Bubbles are characterized by the unsound extension of credit and leverage. The intervention of the authorities created the super bubble by preventing ordinary bubbles from running their normal course. The authorities took care of failing institutions and if the economy was in danger they increased the money supply or applied fiscal stimulus.
The first international banking crisis of the super bubble occurred in 1982 when the credit extended to sovereign countries in the inflationary period of the 1970s became unsustainable and collapsed. The international monetary authorities banded together, used their clout to persuade the banks to roll over their loans, and lent enough money to the failing countries to pay the interest. The banking system was saved and the heavily indebted countries were subjected to severe discipline. Eventually the banks built up sufficient reserves to be able to write down the accumulated debt to manageable levels. At that point so-called Brady bonds were introduced to achieve orderly debt reorganizations. Latin American and other debtor countries lost a decade of growth in the process.
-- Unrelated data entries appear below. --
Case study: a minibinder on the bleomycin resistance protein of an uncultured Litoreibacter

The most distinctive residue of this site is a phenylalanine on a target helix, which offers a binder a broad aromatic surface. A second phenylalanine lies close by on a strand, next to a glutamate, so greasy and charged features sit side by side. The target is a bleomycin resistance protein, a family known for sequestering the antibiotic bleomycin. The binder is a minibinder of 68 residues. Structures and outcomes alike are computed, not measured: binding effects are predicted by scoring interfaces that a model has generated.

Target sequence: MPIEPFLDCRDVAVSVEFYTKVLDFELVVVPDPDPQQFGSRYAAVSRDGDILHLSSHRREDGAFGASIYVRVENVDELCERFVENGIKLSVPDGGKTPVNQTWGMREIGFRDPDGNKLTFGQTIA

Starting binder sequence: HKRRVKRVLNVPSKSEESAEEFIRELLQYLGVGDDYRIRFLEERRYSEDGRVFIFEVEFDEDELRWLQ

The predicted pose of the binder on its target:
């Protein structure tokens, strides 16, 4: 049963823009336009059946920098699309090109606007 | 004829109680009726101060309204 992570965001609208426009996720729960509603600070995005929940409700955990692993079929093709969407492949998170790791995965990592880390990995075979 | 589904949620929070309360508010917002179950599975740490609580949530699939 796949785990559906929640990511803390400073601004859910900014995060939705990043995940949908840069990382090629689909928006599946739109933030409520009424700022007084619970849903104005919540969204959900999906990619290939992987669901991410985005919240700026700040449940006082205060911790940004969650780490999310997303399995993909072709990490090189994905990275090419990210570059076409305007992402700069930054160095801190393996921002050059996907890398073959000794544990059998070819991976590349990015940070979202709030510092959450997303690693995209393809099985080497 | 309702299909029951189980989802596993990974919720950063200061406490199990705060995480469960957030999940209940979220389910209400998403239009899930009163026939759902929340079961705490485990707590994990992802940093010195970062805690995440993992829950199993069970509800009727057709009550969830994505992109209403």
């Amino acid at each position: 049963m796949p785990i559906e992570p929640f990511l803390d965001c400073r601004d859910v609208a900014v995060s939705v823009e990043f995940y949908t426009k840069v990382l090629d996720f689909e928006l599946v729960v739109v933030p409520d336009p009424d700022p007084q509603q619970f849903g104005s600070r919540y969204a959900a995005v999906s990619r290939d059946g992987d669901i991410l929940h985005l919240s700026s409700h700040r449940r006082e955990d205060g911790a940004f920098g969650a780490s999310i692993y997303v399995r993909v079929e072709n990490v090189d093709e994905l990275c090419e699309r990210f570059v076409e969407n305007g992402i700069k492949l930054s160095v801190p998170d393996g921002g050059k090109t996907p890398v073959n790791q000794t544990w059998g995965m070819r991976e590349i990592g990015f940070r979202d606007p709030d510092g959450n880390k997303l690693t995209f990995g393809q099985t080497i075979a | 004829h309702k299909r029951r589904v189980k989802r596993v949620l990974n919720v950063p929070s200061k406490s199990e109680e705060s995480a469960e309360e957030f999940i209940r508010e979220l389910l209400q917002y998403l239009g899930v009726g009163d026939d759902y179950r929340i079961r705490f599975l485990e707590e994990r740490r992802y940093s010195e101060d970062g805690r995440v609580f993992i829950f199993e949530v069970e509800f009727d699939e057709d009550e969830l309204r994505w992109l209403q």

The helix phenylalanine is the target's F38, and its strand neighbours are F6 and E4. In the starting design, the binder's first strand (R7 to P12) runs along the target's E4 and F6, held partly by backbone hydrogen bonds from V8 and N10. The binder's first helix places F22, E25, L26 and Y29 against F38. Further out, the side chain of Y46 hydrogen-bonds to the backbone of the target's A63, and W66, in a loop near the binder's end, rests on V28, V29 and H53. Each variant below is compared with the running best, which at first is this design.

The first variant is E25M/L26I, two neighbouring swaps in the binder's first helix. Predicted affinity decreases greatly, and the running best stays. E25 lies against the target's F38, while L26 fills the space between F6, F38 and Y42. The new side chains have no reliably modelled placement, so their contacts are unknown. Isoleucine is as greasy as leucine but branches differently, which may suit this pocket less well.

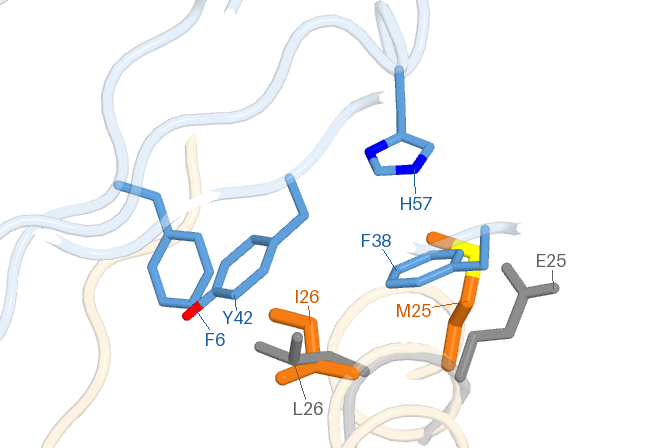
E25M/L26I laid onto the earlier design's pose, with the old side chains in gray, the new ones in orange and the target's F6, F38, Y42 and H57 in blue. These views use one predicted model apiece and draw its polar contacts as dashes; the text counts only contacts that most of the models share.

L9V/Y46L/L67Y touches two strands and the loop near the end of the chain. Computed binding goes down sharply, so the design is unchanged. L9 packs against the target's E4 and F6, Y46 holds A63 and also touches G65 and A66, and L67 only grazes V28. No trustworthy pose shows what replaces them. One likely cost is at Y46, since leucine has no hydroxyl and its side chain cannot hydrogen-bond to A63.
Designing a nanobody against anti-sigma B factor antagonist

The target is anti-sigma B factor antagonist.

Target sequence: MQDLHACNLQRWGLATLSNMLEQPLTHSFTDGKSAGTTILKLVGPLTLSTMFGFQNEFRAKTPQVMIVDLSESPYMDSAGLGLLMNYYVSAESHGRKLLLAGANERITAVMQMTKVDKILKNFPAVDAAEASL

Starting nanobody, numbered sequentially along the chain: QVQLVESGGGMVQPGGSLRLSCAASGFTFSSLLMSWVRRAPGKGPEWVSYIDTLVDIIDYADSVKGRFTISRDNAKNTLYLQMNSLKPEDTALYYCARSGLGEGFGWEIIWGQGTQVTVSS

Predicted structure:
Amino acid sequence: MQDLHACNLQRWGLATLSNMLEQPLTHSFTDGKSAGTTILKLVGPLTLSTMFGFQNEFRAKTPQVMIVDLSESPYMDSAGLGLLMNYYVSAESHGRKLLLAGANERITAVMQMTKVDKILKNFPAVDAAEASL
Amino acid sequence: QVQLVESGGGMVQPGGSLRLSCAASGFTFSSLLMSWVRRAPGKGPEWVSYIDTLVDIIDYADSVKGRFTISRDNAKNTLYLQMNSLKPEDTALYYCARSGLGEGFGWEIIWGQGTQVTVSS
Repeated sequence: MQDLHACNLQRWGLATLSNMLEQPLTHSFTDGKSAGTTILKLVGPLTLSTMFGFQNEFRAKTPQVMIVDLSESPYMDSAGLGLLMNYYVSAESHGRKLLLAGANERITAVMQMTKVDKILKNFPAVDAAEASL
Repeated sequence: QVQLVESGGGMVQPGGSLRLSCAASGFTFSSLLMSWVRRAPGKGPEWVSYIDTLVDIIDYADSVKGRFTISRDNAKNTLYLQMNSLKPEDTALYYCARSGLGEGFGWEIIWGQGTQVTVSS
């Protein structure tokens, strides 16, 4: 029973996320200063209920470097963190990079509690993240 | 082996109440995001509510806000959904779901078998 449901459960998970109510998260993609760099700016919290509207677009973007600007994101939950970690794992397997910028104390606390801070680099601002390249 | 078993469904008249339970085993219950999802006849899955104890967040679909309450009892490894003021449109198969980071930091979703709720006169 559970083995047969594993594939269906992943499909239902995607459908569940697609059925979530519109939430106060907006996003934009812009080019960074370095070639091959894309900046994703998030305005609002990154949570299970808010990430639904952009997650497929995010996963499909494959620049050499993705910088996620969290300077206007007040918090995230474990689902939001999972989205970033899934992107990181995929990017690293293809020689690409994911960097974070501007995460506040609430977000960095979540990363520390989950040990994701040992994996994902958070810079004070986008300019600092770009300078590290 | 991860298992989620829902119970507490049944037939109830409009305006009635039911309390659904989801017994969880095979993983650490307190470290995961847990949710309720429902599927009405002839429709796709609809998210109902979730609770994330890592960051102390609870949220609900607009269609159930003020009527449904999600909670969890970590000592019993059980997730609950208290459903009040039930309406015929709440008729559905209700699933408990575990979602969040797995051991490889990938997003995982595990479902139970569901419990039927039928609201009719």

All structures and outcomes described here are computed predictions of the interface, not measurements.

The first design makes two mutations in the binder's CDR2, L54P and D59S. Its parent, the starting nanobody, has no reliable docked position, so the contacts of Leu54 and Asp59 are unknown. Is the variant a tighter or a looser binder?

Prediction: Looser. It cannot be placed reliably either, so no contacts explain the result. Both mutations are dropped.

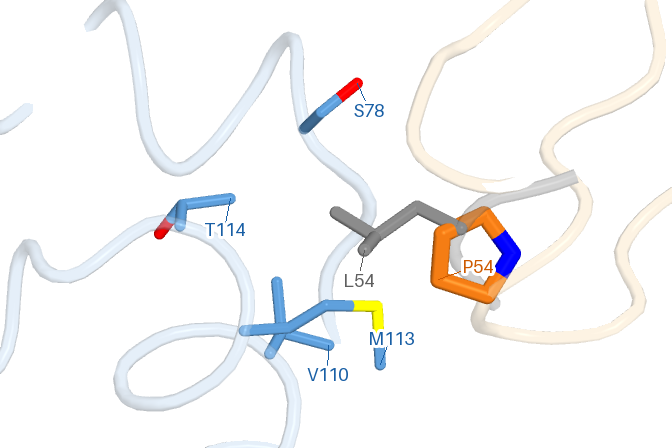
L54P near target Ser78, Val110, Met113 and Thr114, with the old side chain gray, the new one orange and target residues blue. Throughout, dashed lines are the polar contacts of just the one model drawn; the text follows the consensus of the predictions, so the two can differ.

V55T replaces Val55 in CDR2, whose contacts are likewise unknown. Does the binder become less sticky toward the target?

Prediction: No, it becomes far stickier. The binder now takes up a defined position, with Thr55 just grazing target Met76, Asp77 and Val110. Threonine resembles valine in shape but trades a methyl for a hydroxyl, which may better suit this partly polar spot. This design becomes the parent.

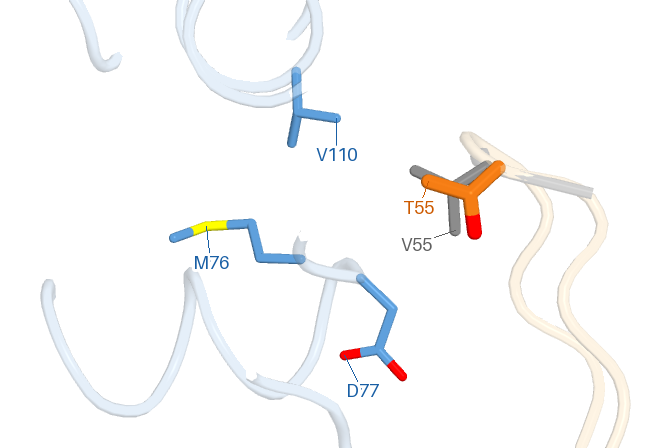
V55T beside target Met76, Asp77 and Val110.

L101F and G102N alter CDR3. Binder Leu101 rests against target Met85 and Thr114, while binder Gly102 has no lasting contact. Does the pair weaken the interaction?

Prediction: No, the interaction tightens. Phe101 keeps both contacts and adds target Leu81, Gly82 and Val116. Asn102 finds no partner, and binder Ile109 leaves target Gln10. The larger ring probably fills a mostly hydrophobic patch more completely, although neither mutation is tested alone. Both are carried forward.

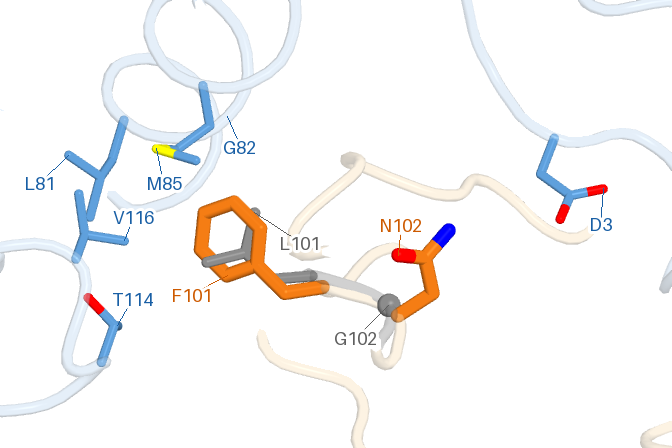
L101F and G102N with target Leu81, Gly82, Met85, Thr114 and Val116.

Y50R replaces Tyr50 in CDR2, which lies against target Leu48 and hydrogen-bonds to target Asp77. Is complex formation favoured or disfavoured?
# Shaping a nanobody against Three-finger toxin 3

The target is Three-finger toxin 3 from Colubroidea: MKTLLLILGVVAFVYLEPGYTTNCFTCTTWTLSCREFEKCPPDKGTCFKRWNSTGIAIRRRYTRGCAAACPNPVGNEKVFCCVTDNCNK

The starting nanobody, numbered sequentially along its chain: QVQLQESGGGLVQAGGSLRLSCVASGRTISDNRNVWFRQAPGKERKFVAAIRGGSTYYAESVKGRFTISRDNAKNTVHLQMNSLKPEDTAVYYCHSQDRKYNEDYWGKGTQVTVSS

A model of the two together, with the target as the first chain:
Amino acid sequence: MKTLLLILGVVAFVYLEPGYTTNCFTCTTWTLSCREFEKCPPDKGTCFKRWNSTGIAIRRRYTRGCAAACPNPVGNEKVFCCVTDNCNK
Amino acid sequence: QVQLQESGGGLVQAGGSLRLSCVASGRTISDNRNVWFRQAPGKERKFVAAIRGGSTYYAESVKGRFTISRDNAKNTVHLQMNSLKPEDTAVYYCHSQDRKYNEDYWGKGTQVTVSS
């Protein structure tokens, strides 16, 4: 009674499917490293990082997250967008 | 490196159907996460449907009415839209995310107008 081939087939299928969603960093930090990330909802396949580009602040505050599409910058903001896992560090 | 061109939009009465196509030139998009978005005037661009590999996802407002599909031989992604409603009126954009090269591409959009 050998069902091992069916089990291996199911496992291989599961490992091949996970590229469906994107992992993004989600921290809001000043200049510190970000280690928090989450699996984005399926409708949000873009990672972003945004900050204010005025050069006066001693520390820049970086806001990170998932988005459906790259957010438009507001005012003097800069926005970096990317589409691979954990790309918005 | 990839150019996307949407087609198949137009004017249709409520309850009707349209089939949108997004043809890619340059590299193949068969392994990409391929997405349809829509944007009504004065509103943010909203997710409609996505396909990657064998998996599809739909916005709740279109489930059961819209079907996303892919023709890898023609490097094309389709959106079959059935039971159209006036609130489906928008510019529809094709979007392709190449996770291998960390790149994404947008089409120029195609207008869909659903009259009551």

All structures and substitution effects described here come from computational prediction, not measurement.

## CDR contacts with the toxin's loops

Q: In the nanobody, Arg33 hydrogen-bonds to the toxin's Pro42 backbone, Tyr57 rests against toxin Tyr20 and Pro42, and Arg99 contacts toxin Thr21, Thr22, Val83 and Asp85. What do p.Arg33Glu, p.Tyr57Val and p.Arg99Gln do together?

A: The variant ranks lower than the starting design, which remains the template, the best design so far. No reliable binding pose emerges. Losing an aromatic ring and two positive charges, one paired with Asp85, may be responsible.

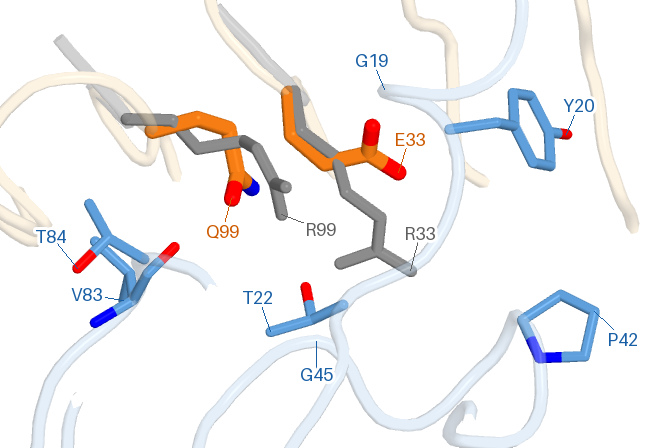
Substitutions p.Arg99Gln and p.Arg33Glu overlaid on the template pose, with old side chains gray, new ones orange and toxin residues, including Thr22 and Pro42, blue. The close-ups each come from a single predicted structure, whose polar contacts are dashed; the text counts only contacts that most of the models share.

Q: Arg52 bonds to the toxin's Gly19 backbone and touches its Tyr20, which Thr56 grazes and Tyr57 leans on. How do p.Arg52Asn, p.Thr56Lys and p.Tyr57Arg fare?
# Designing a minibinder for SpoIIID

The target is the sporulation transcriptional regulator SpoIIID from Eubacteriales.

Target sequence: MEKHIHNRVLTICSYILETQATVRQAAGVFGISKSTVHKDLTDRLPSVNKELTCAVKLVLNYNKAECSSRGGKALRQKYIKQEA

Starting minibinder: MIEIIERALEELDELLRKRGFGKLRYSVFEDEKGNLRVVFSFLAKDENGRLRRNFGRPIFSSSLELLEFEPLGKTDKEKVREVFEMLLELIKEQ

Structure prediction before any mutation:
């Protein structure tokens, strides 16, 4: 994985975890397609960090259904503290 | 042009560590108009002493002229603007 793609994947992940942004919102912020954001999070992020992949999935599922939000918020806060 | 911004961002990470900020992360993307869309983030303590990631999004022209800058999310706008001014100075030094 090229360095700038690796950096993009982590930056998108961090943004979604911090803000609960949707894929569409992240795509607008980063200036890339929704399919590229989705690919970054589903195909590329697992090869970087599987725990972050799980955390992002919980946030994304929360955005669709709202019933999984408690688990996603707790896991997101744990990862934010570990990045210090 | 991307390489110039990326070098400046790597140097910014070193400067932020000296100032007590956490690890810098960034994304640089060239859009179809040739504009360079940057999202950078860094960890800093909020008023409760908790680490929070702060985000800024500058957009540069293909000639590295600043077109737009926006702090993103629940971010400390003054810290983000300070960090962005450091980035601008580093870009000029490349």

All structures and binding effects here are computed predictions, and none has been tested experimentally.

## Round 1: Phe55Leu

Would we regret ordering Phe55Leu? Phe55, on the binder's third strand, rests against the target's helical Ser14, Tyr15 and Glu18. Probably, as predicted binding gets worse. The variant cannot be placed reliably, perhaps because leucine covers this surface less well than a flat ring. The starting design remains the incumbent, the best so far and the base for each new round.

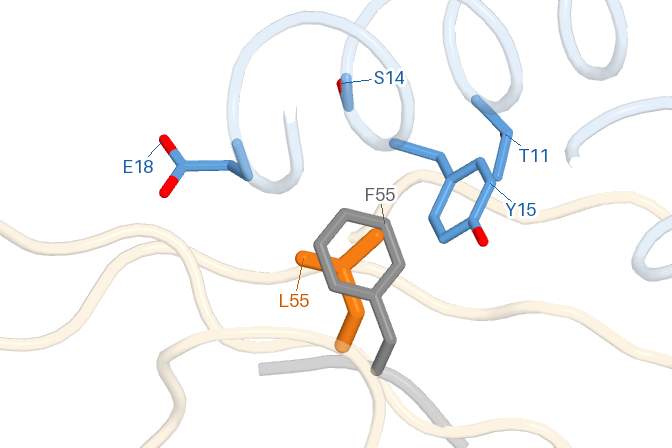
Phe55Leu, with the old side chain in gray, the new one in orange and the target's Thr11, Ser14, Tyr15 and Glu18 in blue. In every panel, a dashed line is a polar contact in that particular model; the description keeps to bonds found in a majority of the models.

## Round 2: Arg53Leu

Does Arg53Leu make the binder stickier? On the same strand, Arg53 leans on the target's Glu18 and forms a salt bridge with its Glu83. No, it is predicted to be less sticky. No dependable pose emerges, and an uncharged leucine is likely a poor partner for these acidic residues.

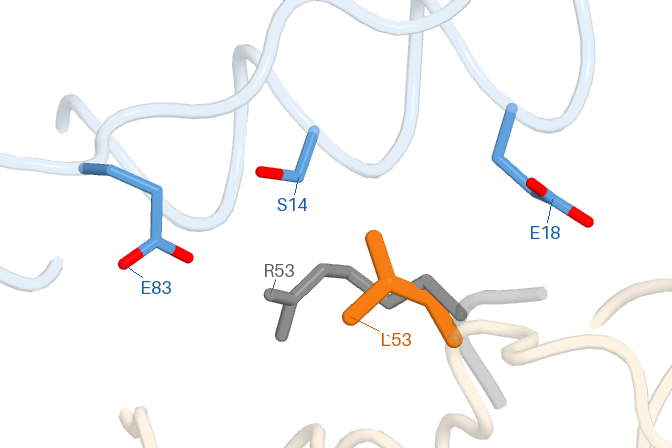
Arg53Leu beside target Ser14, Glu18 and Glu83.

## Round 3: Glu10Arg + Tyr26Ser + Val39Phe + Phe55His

A number of localized financial crises were similarly containedthe Savings and Loan scandal of the mid-1980s was the most memorable of these. The next major international crisis began in 1997. It started in Asia where a number of countries tied their currencies to the dollar and used borrowings denominated in dollars to finance domestic growth. Eventually the accumulation of external deficits made the dollar pegs unsustainable and when the peg broke, many of the loans became delinquent. Again, the International Monetary Fund protected the banks and subjected the debtor countries to severe discipline. From Asia, the crisis spread to other parts of the world. In Russia, a default could not be avoided. This in turn exposed the vulnerability of Long Term Capital Management (LTCM), an extremely highly-leveraged hedge fund employing highly-sophisticated risk management techniques based on the efficient market hypothesis. This posed a real threat to the global financial system because most of the largest banks were involved both in lending to LTCM and in holding the same positions for their own account. The Federal Reserve Bank of New York brought representatives of the major banks together in the same room and persuaded them to bail out LTCM. A meltdown was prevented and the super bubble continued to grow.
The next major episode was the high-tech bubble which burst in 2000. It was different from the other bubbles because it was fueled by the overvaluation of stocks rather than the unsound expansion of credit and leverage. Nevertheless, when the bubble burst the Federal Reserve lowered interest rates, eventually down to 1 percent, in order to prevent a recession. Alan Greenspan kept interest rates too low, too long. This gave rise to a housing boom which peaked in 2006, caused a financial crisis in August 2007, and terminated in the crash of October 2008.